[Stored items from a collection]

* * * *

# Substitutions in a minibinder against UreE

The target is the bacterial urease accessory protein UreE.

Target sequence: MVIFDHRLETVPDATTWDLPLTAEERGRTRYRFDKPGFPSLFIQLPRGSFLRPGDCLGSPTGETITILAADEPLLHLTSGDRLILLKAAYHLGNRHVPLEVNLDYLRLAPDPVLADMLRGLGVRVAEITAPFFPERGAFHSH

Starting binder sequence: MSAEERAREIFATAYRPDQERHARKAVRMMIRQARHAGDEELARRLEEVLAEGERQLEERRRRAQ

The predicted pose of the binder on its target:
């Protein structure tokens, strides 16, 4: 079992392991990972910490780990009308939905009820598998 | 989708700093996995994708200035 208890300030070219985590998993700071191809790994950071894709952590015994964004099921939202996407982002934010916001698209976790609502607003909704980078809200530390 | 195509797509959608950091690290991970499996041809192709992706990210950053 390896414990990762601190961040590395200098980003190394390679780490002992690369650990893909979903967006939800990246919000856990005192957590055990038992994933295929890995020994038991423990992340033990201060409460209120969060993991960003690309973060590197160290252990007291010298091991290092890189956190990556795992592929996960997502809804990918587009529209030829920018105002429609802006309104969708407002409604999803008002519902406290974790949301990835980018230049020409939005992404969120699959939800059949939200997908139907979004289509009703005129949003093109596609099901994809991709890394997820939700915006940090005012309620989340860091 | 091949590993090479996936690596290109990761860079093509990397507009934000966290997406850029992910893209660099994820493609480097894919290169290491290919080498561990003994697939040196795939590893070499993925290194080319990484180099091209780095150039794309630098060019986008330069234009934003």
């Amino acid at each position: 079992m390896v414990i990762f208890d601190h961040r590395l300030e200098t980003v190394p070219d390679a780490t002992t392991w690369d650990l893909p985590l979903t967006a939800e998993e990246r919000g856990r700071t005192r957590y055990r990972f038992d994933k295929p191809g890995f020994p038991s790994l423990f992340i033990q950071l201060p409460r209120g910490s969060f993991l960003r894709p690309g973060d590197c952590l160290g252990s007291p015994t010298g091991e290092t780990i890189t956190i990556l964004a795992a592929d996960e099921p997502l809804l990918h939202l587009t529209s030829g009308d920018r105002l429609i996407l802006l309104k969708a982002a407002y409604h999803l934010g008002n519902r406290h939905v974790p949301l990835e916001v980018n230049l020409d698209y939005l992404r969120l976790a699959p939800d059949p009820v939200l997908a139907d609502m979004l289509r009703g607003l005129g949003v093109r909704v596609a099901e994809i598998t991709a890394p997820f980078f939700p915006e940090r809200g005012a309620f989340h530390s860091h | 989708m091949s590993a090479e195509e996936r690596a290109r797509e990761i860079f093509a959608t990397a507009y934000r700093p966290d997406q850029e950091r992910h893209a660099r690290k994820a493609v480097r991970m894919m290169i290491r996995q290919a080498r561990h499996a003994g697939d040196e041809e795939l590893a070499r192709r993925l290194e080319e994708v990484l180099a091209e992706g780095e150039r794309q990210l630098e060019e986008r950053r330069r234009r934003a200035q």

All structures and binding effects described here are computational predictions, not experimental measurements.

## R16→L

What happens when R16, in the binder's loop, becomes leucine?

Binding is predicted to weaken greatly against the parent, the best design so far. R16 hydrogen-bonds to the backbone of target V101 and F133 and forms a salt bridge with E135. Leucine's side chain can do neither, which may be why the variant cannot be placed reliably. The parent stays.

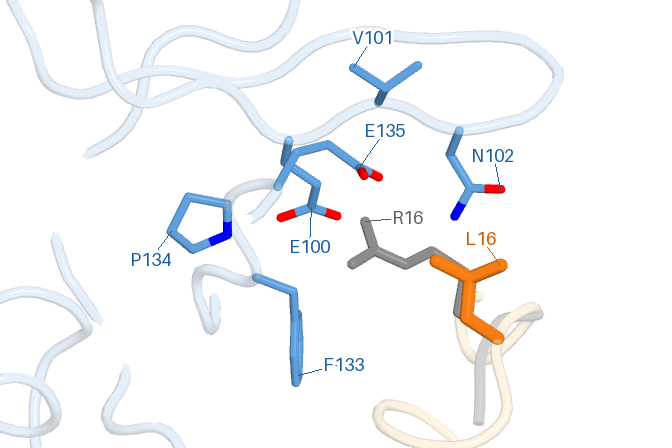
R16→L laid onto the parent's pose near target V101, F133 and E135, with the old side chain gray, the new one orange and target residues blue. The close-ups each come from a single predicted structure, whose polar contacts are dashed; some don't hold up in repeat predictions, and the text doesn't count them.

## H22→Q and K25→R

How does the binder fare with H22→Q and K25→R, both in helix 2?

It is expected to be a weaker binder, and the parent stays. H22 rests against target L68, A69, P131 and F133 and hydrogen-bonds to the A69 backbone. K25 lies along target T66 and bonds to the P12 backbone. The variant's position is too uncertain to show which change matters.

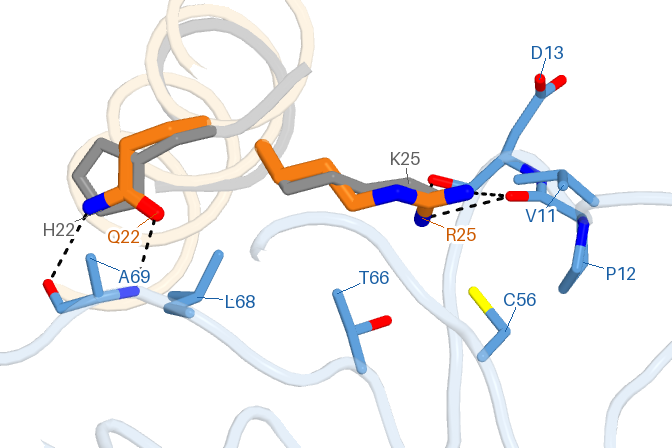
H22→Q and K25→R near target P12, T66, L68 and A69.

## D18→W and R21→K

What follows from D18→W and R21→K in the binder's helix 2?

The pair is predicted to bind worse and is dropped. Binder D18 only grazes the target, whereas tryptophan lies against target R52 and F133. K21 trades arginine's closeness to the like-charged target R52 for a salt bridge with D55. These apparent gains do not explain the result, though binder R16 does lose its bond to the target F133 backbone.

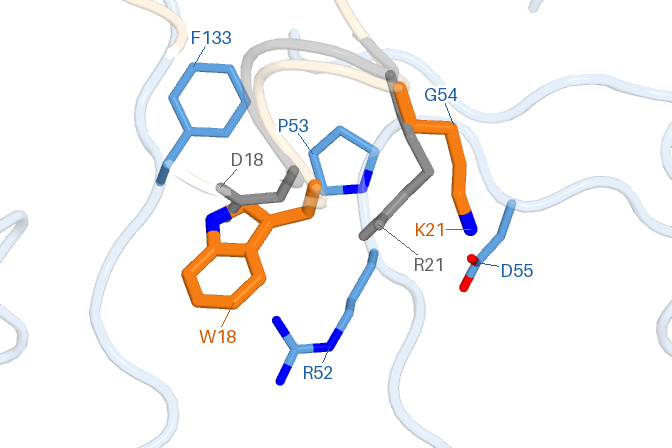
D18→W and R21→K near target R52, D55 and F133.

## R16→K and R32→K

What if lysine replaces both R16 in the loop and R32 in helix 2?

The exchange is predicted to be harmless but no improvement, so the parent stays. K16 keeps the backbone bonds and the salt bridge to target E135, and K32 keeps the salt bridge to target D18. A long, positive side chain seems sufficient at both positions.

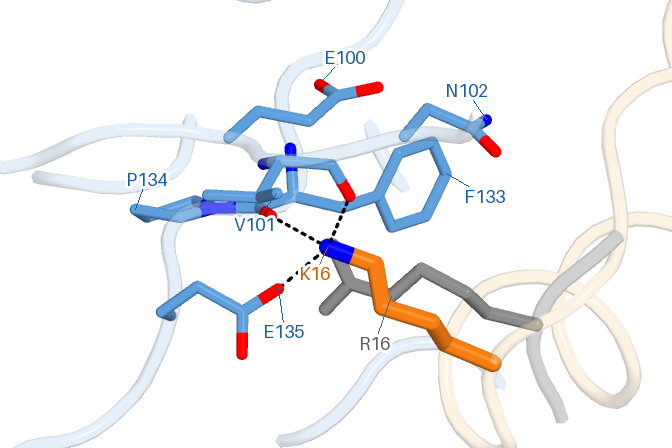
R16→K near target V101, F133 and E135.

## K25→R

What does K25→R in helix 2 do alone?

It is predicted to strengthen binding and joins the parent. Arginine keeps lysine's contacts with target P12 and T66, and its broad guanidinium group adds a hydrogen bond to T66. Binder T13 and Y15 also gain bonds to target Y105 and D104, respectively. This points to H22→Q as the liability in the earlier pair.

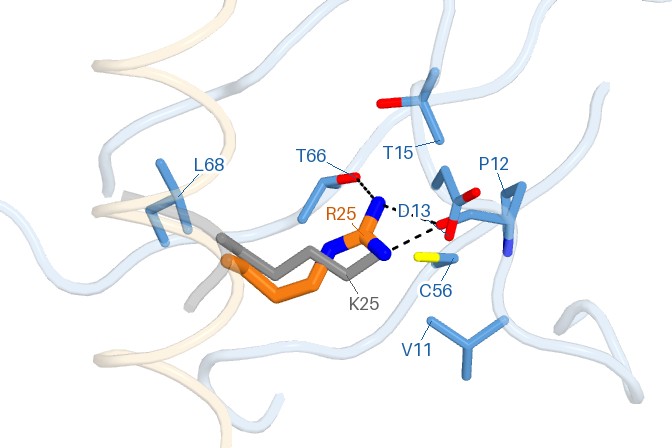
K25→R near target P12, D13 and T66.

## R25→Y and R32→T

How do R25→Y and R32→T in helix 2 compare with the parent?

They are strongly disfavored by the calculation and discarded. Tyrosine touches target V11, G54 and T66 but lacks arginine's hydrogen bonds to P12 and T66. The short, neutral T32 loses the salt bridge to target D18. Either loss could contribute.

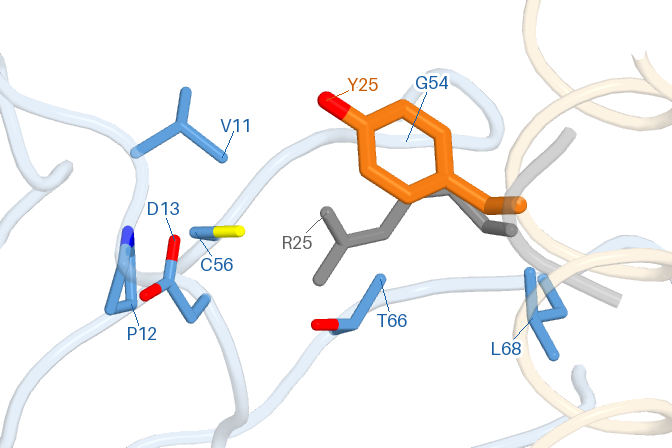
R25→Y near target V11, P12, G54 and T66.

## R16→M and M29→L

* * * *

What is needed is an exact printout of all the entries, without the pictures.

# Substitutions in a minibinder against UreE

The target is the bacterial urease accessory protein UreE.

Target sequence: MVIFDHRLETVPDATTWDLPLTAEERGRTRYRFDKPGFPSLFIQLPRGSFLRPGDCLGSPTGETITILAADEPLLHLTSGDRLILLKAAYHLGNRHVPLEVNLDYLRLAPDPVLADMLRGLGVRVAEITAPFFPERGAFHSH

Starting binder sequence: MSAEERAREIFATAYRPDQERHARKAVRMMIRQARHAGDEELARRLEEVLAEGERQLEERRRRAQ

The predicted pose of the binder on its target:
């Protein structure tokens, strides 16, 4: 079992392991990972910490780990009308939905009820598998 | 989708700093996995994708200035 208890300030070219985590998993700071191809790994950071894709952590015994964004099921939202996407982002934010916001698209976790609502607003909704980078809200530390 | 195509797509959608950091690290991970499996041809192709992706990210950053 390896414990990762601190961040590395200098980003190394390679780490002992690369650990893909979903967006939800990246919000856990005192957590055990038992994933295929890995020994038991423990992340033990201060409460209120969060993991960003690309973060590197160290252990007291010298091991290092890189956190990556795992592929996960997502809804990918587009529209030829920018105002429609802006309104969708407002409604999803008002519902406290974790949301990835980018230049020409939005992404969120699959939800059949939200997908139907979004289509009703005129949003093109596609099901994809991709890394997820939700915006940090005012309620989340860091 | 091949590993090479996936690596290109990761860079093509990397507009934000966290997406850029992910893209660099994820493609480097894919290169290491290919080498561990003994697939040196795939590893070499993925290194080319990484180099091209780095150039794309630098060019986008330069234009934003």
């Amino acid at each position: 079992m390896v414990i990762f208890d601190h961040r590395l300030e200098t980003v190394p070219d390679a780490t002992t392991w690369d650990l893909p985590l979903t967006a939800e998993e990246r919000g856990r700071t005192r957590y055990r990972f038992d994933k295929p191809g890995f020994p038991s790994l423990f992340i033990q950071l201060p409460r209120g910490s969060f993991l960003r894709p690309g973060d590197c952590l160290g252990s007291p015994t010298g091991e290092t780990i890189t956190i990556l964004a795992a592929d996960e099921p997502l809804l990918h939202l587009t529209s030829g009308d920018r105002l429609i996407l802006l309104k969708a982002a407002y409604h999803l934010g008002n519902r406290h939905v974790p949301l990835e916001v980018n230049l020409d698209y939005l992404r969120l976790a699959p939800d059949p009820v939200l997908a139907d609502m979004l289509r009703g607003l005129g949003v093109r909704v596609a099901e994809i598998t991709a890394p997820f980078f939700p915006e940090r809200g005012a309620f989340h530390s860091h | 989708m091949s590993a090479e195509e996936r690596a290109r797509e990761i860079f093509a959608t990397a507009y934000r700093p966290d997406q850029e950091r992910h893209a660099r690290k994820a493609v480097r991970m894919m290169i290491r996995q290919a080498r561990h499996a003994g697939d040196e041809e795939l590893a070499r192709r993925l290194e080319e994708v990484l180099a091209e992706g780095e150039r794309q990210l630098e060019e986008r950053r330069r234009r934003a200035q």

All structures and binding effects described here are computational predictions, not experimental measurements.

## R16→L

What happens when R16, in the binder's loop, becomes leucine?

Binding is predicted to weaken greatly against the parent, the best design so far. R16 hydrogen-bonds to the backbone of target V101 and F133 and forms a salt bridge with E135. Leucine's side chain can do neither, which may be why the variant cannot be placed reliably. The parent stays.

R16→L laid onto the parent's pose near target V101, F133 and E135, with the old side chain gray, the new one orange and target residues blue. The close-ups each come from a single predicted structure, whose polar contacts are dashed; some don't hold up in repeat predictions, and the text doesn't count them.

## H22→Q and K25→R

How does the binder fare with H22→Q and K25→R, both in helix 2?

It is expected to be a weaker binder, and the parent stays. H22 rests against target L68, A69, P131 and F133 and hydrogen-bonds to the A69 backbone. K25 lies along target T66 and bonds to the P12 backbone. The variant's position is too uncertain to show which change matters.

H22→Q and K25→R near target P12, T66, L68 and A69.

## D18→W and R21→K

What follows from D18→W and R21→K in the binder's helix 2?

The pair is predicted to bind worse and is dropped. Binder D18 only grazes the target, whereas tryptophan lies against target R52 and F133. K21 trades arginine's closeness to the like-charged target R52 for a salt bridge with D55. These apparent gains do not explain the result, though binder R16 does lose its bond to the target F133 backbone.

D18→W and R21→K near target R52, D55 and F133.

## R16→K and R32→K

What if lysine replaces both R16 in the loop and R32 in helix 2?

The exchange is predicted to be harmless but no improvement, so the parent stays. K16 keeps the backbone bonds and the salt bridge to target E135, and K32 keeps the salt bridge to target D18. A long, positive side chain seems sufficient at both positions.

R16→K near target V101, F133 and E135.

## K25→R

What does K25→R in helix 2 do alone?

It is predicted to strengthen binding and joins the parent. Arginine keeps lysine's contacts with target P12 and T66, and its broad guanidinium group adds a hydrogen bond to T66. Binder T13 and Y15 also gain bonds to target Y105 and D104, respectively. This points to H22→Q as the liability in the earlier pair.

K25→R near target P12, D13 and T66.

## R25→Y and R32→T

How do R25→Y and R32→T in helix 2 compare with the parent?

They are strongly disfavored by the calculation and discarded. Tyrosine touches target V11, G54 and T66 but lacks arginine's hydrogen bonds to P12 and T66. The short, neutral T32 loses the salt bridge to target D18. Either loss could contribute.

R25→Y near target V11, P12, G54 and T66.

## R16→M and M29→L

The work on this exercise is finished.